| Work instructions |
Report how many lines of the entries below contain the word "binding", and nothing more.

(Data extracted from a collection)
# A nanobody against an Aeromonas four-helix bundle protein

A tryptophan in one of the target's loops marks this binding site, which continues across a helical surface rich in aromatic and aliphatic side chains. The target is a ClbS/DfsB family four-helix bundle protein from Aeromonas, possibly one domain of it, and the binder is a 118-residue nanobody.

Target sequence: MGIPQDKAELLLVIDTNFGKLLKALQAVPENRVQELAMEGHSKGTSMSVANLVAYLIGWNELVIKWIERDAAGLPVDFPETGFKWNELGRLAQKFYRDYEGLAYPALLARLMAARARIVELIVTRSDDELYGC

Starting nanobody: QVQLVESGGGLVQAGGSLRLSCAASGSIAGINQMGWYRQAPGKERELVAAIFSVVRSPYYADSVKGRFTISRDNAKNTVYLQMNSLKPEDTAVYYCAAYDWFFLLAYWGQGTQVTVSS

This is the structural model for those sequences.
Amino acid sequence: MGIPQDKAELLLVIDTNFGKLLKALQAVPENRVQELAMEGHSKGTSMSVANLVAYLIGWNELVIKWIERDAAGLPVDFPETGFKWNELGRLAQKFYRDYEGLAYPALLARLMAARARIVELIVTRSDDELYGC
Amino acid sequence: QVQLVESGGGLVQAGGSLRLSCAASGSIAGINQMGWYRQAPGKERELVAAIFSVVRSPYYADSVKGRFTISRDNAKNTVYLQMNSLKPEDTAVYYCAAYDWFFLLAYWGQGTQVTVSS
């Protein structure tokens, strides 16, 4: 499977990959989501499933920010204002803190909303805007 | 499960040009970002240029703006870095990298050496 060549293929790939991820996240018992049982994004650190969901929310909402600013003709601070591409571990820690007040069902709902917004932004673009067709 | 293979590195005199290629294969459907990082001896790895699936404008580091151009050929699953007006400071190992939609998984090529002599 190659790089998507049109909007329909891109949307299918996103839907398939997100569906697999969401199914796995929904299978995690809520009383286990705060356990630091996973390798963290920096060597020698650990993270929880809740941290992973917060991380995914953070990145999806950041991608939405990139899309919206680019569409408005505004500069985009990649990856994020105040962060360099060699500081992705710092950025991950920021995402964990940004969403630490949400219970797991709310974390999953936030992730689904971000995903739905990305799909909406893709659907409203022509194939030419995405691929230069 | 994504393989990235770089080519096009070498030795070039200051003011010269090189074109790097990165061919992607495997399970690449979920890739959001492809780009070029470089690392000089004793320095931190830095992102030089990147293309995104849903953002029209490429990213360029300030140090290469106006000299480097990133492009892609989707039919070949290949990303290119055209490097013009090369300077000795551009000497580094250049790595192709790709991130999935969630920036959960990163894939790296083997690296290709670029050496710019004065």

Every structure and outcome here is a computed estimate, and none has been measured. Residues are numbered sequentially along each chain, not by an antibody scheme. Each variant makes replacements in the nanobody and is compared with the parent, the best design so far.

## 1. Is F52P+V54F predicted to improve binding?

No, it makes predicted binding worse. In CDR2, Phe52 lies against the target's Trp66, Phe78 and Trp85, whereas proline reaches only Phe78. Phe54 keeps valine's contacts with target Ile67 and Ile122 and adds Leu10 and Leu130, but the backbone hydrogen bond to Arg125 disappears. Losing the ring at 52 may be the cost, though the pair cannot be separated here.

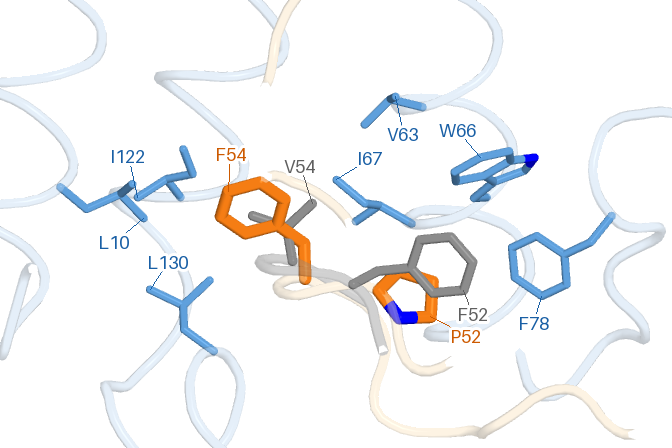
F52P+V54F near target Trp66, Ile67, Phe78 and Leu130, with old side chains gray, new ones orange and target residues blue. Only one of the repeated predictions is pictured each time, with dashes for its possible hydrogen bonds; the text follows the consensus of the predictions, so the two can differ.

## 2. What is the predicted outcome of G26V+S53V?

| Solved problem |
3